The moves came after the opposition Labour Party last month used an archaic procedure, “the humble address” to the sovereign, to force the publication of legal advice relating to May’s EU withdrawal deal.
When ministers tried to ignore the procedure — a device last used regularly in the mid-19th century — they were found in contempt of parliament.
These procedural gambits have been aided by House of Commons Speaker John Bercow, who has a history of seeking to increase MPs’ powers to scrutinise the government.
On Wednesday, Bercow ripped up the rulebook to allow MPs to take further action against a “no deal” Brexit.
He allowed an amendment to a motion that precedent suggested was unamendable, demanding May set out her Plan B within three days if her Brexit deal is defeated in the Commons next week. Labour MP Jess Phillips summed up the attitude of many lawmakers who once dismissed the intricacies of parliamentary regulations.
“I scoffed at people who talked in procedure and when I arrived here I realised that actually it is the procedures of this House and protecting them and developing them that will make our democracy considerably better,” she said.
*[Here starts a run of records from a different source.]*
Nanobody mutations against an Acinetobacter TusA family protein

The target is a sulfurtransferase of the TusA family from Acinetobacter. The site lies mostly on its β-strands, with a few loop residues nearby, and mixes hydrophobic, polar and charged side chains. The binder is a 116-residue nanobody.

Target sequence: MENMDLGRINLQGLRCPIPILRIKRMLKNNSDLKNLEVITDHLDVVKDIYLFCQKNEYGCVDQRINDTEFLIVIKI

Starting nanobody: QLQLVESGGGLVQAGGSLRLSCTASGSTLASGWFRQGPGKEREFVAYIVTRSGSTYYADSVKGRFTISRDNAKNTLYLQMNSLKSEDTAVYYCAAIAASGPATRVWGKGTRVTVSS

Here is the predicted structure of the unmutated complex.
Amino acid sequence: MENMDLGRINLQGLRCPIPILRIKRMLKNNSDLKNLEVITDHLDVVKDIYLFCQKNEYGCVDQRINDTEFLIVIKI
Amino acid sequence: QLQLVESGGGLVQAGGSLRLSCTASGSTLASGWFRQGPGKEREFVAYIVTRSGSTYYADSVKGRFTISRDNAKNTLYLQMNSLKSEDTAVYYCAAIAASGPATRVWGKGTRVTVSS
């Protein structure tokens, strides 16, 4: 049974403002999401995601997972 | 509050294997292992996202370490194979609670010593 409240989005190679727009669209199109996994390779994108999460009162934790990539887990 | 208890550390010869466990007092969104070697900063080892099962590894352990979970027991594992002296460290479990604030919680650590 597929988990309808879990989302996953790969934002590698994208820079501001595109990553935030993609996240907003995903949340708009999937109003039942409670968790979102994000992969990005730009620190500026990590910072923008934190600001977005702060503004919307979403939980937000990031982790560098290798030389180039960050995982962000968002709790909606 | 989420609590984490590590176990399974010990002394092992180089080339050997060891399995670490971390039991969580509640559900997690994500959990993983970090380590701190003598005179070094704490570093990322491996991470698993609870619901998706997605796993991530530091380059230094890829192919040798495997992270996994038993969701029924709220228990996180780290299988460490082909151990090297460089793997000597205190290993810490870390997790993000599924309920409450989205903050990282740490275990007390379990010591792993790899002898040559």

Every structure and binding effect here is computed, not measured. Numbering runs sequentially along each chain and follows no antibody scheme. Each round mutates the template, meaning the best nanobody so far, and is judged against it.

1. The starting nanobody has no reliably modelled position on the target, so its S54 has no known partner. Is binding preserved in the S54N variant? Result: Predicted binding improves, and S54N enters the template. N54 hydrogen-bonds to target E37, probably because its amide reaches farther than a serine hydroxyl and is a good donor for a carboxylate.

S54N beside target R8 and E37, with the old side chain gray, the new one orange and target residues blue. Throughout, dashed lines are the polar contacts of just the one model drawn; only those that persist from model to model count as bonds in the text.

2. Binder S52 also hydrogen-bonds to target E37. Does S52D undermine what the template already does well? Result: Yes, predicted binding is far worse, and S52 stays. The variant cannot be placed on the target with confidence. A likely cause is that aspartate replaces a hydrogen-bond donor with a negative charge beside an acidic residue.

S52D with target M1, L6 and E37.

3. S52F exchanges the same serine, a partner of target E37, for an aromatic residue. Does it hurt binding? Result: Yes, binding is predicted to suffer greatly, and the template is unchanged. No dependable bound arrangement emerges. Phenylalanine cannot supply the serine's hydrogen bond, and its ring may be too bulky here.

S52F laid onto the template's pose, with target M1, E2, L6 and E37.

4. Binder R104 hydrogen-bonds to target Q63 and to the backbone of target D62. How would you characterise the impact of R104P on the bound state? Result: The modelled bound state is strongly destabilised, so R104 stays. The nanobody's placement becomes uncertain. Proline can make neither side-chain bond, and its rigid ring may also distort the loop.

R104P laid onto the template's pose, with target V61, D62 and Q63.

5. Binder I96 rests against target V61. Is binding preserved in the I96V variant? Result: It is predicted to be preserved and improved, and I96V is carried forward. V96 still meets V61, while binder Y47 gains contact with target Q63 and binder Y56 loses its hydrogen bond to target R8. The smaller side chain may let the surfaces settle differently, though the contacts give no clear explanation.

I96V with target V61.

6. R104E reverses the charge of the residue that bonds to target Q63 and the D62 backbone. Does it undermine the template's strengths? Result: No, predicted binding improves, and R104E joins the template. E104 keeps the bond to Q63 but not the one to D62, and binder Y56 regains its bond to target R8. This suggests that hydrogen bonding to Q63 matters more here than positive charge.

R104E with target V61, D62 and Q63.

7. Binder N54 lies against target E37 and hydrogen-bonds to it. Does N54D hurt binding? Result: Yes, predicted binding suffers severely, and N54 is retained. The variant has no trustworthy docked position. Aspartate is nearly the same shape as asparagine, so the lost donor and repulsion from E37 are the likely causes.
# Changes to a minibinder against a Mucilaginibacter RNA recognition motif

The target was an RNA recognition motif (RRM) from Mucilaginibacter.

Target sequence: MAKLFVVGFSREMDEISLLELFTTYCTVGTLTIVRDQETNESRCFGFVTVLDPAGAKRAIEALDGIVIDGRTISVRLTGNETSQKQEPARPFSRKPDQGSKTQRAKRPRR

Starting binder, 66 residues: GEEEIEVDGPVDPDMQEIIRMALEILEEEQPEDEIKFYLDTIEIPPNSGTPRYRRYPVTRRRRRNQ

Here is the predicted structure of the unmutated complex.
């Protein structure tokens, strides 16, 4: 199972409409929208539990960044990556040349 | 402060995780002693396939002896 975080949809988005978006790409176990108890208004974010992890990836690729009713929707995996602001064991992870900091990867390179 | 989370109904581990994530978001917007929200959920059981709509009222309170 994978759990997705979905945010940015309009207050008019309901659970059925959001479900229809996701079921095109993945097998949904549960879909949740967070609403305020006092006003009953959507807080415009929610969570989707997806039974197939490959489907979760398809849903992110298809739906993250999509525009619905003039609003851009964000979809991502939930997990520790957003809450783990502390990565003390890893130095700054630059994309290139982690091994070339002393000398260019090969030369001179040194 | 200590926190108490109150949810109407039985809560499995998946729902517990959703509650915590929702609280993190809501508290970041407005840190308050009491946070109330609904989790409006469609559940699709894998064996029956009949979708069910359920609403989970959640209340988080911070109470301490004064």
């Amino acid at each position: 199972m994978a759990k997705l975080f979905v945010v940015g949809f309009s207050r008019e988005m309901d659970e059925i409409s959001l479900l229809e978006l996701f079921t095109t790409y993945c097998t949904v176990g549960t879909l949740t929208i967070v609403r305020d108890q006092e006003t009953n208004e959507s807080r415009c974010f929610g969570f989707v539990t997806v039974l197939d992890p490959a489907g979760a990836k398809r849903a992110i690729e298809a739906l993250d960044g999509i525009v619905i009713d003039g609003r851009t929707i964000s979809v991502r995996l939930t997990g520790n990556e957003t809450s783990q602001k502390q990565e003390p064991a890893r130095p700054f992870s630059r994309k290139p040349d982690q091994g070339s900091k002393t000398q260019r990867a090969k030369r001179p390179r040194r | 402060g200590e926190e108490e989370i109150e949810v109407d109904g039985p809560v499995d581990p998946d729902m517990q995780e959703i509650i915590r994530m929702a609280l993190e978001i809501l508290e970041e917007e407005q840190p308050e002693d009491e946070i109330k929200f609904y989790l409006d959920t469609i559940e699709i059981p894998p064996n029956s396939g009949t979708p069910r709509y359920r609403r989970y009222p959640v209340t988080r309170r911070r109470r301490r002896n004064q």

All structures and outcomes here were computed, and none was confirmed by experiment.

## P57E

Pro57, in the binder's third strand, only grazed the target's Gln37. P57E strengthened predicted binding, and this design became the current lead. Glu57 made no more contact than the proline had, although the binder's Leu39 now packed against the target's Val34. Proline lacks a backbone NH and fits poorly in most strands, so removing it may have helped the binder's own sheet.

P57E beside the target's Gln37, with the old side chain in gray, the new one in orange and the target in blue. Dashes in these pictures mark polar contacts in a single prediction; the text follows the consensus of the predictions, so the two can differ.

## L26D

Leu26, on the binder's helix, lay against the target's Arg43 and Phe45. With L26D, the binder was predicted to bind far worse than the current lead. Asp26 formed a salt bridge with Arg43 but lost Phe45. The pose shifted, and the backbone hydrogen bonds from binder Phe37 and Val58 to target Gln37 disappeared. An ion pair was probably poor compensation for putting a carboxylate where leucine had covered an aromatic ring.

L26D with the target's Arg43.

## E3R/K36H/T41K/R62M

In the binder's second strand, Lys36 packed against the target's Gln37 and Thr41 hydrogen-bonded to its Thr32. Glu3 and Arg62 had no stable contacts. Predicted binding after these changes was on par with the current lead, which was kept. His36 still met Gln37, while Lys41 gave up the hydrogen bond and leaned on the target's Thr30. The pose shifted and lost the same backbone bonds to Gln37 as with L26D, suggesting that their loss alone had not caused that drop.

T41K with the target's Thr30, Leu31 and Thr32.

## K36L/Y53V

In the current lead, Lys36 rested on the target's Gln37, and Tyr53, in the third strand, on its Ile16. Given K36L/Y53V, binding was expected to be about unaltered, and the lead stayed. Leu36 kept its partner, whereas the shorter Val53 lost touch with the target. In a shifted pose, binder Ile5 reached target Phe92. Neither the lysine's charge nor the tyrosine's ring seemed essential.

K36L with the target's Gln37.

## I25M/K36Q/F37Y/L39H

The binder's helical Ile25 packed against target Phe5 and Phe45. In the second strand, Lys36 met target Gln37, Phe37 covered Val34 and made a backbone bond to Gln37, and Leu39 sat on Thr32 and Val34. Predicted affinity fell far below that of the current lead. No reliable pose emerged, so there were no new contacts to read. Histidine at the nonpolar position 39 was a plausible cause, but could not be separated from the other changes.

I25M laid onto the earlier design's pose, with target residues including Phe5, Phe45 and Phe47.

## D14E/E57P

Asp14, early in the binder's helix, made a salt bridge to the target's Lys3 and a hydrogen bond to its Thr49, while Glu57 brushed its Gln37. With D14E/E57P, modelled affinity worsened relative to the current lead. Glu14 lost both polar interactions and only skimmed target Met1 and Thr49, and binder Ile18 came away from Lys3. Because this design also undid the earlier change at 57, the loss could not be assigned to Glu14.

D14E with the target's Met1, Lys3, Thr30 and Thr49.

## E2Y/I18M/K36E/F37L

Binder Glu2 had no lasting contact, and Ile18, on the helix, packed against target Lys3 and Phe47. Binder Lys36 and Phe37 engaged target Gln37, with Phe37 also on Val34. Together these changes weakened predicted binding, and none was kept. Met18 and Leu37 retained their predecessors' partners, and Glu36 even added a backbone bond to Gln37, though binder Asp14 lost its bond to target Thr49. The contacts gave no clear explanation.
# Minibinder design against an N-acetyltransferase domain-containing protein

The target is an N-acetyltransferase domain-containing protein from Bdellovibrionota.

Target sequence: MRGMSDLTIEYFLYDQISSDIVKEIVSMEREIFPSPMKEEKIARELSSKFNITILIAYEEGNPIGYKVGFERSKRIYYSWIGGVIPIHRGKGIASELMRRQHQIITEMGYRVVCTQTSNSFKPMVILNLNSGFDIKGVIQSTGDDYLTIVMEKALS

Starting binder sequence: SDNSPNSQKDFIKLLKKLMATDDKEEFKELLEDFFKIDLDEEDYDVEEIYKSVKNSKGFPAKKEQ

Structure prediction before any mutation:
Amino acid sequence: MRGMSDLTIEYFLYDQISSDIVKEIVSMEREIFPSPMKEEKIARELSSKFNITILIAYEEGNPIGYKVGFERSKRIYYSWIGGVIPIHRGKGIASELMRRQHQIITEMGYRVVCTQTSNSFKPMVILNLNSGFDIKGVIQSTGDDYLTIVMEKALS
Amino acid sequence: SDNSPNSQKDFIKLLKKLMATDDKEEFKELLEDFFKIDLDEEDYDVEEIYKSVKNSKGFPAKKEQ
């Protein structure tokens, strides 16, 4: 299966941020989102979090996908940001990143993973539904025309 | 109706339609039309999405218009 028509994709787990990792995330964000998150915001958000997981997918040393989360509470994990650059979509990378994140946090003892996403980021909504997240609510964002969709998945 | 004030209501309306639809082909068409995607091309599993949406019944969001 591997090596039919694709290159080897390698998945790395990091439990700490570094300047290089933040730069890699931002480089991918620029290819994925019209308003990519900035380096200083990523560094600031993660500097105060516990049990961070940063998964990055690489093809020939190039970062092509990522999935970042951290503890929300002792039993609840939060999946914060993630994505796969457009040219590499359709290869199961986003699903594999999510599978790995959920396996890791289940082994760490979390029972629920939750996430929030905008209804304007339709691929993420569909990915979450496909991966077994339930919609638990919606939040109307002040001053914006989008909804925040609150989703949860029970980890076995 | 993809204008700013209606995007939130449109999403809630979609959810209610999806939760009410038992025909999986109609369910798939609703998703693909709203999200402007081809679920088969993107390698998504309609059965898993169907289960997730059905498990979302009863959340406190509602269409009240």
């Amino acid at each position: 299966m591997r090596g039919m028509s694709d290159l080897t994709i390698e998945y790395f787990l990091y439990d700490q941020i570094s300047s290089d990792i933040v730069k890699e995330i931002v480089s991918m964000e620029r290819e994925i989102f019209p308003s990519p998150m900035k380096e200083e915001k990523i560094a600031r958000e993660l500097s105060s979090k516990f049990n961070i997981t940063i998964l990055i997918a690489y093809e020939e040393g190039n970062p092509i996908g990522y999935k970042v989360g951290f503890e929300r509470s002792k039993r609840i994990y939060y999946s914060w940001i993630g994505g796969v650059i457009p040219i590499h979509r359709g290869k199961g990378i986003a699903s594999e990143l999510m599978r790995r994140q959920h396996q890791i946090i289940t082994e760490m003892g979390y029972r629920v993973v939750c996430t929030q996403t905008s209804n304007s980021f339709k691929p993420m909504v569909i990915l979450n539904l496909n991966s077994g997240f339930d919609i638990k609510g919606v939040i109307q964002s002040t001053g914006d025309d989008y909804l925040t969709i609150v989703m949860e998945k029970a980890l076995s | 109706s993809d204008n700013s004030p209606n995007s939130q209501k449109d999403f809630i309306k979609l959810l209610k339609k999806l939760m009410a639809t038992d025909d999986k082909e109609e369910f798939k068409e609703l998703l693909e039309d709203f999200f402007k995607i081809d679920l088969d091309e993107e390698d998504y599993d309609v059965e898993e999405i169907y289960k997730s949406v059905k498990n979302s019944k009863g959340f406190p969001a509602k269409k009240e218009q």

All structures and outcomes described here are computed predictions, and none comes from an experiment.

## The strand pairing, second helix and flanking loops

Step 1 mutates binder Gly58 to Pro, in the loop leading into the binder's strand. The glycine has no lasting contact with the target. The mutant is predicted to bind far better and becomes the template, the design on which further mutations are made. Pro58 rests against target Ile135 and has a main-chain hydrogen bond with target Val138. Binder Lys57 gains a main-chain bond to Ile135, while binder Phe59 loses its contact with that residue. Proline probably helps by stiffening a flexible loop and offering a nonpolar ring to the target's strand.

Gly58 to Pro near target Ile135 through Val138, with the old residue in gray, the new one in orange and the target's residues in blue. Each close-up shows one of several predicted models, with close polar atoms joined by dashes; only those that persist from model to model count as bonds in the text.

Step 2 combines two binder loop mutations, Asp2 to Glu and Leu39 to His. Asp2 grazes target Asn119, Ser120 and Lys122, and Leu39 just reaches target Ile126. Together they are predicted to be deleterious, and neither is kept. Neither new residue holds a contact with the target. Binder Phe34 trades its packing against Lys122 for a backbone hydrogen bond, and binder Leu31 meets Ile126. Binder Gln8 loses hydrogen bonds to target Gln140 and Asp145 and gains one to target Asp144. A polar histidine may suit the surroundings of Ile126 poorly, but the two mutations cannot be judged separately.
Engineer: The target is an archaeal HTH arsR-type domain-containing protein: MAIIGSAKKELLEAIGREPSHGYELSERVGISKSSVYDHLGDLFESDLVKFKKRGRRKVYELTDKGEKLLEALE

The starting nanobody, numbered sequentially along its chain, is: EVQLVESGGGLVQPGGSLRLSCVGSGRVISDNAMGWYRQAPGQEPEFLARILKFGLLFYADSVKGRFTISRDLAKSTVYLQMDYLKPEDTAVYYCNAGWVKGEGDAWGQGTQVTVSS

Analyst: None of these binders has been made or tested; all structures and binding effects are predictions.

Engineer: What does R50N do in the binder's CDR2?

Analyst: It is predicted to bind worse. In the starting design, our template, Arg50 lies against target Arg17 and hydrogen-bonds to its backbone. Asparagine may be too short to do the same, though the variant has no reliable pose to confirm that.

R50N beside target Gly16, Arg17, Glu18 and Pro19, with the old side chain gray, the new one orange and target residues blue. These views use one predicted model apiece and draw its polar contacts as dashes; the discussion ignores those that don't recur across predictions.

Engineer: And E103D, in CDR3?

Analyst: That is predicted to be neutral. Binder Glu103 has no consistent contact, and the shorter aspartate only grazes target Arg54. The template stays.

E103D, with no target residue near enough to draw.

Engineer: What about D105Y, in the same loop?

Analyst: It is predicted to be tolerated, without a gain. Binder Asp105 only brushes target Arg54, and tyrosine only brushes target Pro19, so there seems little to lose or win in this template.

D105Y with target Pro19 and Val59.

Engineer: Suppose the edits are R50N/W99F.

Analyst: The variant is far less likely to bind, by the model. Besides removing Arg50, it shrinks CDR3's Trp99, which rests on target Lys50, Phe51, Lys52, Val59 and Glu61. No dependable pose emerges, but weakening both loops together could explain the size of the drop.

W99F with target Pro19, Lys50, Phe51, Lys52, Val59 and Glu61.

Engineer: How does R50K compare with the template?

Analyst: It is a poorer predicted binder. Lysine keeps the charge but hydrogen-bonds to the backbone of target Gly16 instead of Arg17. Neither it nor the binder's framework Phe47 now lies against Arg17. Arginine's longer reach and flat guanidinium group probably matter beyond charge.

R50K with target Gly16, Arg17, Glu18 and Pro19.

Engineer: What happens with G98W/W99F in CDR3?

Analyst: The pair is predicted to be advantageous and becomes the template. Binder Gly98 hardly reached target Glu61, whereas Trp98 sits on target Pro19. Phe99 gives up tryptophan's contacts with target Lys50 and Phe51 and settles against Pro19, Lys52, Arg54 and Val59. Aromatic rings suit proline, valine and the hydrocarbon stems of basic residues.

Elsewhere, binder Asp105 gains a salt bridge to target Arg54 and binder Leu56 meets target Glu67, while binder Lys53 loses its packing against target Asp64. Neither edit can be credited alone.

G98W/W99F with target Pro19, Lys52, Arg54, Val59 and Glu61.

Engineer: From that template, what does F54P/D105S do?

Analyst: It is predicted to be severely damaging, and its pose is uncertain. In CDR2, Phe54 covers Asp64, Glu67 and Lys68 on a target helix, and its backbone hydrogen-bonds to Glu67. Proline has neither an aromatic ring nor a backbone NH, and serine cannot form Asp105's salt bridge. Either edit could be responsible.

Alice Lilly, a senior researcher at the Institute for Government, said parliament had begun to assert itself since the 2017 election, when May lost her majority in the Commons. A fragile government combined with the desire of MPs to have their say over Brexit had led lawmakers to act in “more innovative ways”. “We have seen almost a renaissance of focus on parliamentary procedure,” she said.
Parliament’s legislative experts have reported increased interest from MPs in their work, while they have also started holding regular packed-out briefings for journalists. The House of Commons is governed by a mix of rules agreed by MPs, traditions and conventions. These are compiled in Erskine May, a book penned by a Commons clerk of the same name in the late 19th century, which is regularly updated and now runs to almost 1,000 pages.
This year it will be made available free online for the first time, after a long-running Twitter campaign, #FreeErskineMay, galvanised by the procedural wrangling over Brexit. But the rules are open to interpretation, and this week the Speaker made clear his own power as the ultimate arbiter.
One source told the Daily Telegraph that Bercow, who is close to retirement, “is going out in a blaze of glory”. “It is kamikaze. He doesn’t care,” he said. Constitutional experts in parliament said the government itself could now use procedure to wriggle out of the demand by MPs that Bercow facilitated.
But, while experts of parliamentary procedure revel in the obscure tactics being deployed, some participants are fed up.